ABOUT THIS TASK:
From the listing below, pick out each line with the word "against".

RECORDED DATA:

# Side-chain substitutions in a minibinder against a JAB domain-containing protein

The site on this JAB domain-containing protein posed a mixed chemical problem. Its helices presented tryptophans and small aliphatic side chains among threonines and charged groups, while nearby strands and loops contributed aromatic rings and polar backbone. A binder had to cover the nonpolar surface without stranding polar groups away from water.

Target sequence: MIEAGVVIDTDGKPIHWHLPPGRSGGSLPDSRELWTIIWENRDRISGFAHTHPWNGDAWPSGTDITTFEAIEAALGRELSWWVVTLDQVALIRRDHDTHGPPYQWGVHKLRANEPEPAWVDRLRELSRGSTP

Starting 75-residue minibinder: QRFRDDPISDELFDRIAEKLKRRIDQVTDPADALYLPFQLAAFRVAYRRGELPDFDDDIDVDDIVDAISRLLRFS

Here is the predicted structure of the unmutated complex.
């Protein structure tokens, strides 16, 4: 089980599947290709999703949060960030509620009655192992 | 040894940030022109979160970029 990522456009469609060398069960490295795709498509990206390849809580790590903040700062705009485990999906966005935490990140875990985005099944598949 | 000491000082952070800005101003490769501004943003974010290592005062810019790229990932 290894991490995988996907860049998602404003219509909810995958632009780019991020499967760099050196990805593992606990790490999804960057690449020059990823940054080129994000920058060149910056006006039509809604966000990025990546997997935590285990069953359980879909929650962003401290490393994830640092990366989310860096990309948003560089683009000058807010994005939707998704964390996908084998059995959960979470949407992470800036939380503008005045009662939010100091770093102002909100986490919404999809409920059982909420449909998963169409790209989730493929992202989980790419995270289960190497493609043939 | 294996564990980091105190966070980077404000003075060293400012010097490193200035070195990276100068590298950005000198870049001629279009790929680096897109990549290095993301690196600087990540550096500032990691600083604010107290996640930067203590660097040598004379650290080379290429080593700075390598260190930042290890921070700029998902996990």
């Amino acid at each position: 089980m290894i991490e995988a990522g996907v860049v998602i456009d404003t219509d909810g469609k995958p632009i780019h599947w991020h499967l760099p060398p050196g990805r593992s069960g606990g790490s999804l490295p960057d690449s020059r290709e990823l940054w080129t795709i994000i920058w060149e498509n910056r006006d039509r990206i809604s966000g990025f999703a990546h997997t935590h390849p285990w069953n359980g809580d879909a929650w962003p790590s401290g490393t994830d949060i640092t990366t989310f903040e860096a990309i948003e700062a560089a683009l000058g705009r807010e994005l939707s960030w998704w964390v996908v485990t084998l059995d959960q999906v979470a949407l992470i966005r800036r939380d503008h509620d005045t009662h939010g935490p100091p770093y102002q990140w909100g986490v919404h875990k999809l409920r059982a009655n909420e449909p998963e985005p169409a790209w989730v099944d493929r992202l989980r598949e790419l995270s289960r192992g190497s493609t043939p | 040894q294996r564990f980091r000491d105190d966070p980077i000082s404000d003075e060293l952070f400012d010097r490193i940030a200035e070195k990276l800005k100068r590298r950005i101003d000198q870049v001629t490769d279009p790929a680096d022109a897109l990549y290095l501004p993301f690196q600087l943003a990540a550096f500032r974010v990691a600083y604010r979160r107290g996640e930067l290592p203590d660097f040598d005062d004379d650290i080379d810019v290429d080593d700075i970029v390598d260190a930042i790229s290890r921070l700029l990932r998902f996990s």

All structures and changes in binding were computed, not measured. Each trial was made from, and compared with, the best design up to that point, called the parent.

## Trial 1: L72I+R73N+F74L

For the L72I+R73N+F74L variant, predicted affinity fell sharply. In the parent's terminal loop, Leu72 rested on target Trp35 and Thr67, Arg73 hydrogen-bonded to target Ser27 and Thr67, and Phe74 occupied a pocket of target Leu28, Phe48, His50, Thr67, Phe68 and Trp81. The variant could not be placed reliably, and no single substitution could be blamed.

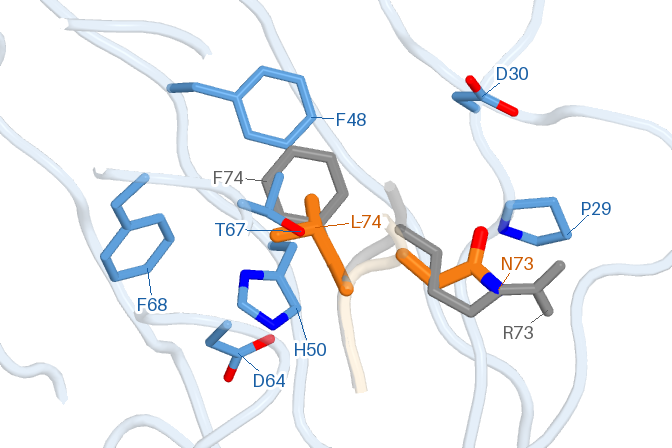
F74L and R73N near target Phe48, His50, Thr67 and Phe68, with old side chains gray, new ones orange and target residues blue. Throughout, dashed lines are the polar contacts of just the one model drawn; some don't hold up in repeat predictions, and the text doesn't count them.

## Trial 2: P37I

---

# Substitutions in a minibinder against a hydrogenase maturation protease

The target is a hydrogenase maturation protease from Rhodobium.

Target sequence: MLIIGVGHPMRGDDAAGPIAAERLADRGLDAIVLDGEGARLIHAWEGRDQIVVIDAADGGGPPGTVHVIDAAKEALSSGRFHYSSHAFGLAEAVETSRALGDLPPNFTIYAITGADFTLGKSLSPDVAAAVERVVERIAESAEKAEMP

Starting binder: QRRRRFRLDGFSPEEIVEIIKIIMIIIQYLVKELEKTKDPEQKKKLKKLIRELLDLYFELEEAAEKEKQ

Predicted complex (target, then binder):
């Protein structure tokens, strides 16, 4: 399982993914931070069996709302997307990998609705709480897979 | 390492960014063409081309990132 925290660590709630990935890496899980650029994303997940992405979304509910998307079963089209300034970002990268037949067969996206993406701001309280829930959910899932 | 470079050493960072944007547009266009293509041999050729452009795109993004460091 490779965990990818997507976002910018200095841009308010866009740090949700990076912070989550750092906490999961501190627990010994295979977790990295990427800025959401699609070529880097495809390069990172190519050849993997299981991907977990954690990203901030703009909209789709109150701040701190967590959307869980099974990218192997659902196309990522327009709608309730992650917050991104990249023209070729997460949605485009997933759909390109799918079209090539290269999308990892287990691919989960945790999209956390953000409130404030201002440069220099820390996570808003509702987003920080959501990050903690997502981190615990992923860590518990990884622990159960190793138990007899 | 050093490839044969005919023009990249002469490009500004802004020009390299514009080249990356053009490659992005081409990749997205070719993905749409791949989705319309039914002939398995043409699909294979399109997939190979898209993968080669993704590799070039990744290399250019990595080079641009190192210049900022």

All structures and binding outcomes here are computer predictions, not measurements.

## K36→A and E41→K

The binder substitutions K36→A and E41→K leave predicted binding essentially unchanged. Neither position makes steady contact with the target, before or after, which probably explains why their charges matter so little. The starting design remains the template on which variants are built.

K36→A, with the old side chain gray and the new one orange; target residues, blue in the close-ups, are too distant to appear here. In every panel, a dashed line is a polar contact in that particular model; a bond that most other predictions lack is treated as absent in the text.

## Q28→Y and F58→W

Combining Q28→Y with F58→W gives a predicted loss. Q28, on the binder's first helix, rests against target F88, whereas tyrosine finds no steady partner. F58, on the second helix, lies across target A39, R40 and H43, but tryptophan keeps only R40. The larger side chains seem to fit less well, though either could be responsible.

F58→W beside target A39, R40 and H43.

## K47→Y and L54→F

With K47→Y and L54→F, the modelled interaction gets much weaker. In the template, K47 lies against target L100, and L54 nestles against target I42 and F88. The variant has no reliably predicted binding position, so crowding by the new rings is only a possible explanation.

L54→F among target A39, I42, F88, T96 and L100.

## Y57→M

EXPECTED OUTPUT:
# Side-chain substitutions in a minibinder against a JAB domain-containing protein
# Substitutions in a minibinder against a hydrogenase maturation protease
Combining Q28→Y with F58→W gives a predicted loss. Q28, on the binder's first helix, rests against target F88, whereas tyrosine finds no steady partner. F58, on the second helix, lies across target A39, R40 and H43, but tryptophan keeps only R40. The larger side chains seem to fit less well, though either could be responsible.
With K47→Y and L54→F, the modelled interaction gets much weaker. In the template, K47 lies against target L100, and L54 nestles against target I42 and F88. The variant has no reliably predicted binding position, so crowding by the new rings is only a possible explanation.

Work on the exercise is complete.